## PROBLEM TO SOLVE
Copy the records below word for word. Stop after the line that contains "A tryptophan on".

## SUPPLIED MATERIAL
################
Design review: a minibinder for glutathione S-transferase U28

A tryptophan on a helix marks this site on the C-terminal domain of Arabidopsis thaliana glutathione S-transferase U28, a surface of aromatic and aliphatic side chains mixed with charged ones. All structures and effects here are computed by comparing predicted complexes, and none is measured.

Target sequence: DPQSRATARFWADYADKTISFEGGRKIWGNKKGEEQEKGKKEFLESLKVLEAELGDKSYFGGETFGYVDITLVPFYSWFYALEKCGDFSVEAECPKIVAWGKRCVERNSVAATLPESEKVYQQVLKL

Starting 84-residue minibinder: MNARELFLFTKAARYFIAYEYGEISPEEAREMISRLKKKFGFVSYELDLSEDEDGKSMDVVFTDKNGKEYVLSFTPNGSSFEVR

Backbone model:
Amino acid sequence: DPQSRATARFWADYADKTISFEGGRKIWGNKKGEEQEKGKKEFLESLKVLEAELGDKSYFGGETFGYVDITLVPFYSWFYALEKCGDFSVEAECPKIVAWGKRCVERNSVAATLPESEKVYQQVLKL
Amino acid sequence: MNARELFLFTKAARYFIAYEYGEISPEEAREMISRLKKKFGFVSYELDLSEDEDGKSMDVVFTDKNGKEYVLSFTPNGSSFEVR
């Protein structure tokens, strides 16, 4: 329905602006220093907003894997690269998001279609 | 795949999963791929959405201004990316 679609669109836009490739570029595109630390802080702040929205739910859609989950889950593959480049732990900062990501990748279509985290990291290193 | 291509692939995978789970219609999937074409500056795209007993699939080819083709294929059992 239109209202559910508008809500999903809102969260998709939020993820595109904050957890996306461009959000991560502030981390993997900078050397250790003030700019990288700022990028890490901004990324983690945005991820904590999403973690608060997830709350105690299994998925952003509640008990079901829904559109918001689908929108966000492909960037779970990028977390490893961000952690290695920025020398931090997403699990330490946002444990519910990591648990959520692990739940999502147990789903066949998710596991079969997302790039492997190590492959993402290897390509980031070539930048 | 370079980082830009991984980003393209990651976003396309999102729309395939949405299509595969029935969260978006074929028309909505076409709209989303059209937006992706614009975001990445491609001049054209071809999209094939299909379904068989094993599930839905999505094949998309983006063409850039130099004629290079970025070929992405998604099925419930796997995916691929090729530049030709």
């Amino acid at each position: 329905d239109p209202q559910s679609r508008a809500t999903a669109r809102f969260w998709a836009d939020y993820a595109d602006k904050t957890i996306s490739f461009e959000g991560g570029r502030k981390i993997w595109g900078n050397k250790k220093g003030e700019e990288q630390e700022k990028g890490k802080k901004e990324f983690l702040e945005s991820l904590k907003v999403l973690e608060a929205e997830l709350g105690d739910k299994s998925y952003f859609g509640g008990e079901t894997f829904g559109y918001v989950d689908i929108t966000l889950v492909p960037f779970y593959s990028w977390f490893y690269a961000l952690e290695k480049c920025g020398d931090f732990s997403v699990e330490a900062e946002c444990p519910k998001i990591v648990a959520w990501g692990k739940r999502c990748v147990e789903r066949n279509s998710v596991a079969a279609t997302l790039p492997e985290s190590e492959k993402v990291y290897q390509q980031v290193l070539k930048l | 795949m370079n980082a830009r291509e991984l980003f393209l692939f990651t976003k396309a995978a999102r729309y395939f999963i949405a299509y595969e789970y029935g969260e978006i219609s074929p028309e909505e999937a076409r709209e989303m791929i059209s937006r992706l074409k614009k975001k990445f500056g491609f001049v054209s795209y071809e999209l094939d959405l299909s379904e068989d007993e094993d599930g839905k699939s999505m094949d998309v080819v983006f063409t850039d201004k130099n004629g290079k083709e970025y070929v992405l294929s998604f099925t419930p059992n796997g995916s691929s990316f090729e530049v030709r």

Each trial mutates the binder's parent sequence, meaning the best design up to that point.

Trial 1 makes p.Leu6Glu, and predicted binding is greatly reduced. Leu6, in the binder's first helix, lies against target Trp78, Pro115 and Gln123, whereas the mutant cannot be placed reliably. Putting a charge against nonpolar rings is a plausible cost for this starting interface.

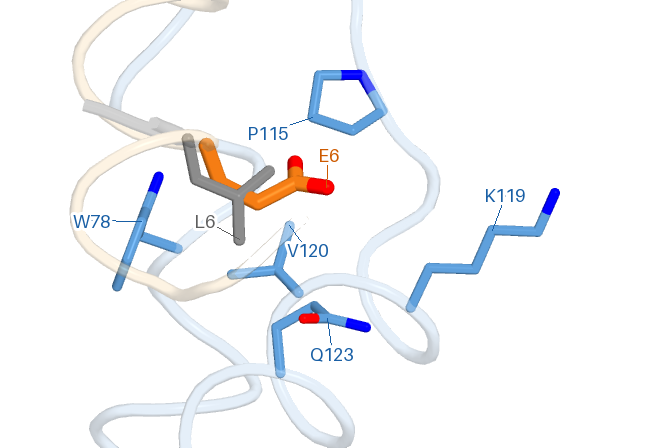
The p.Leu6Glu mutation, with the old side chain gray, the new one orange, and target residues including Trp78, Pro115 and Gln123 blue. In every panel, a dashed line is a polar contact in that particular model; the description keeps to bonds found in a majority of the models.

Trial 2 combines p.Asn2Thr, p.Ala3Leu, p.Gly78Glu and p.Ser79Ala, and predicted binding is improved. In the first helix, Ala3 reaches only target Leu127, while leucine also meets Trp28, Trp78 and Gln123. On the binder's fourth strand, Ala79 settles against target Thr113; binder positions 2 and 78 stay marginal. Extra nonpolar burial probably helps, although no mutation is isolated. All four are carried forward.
################
## SOLUTION TO THE PROBLEM
Design review: a minibinder for glutathione S-transferase U28

A tryptophan on a helix marks this site on the C-terminal domain of Arabidopsis thaliana glutathione S-transferase U28, a surface of aromatic and aliphatic side chains mixed with charged ones. All structures and effects here are computed by comparing predicted complexes, and none is measured.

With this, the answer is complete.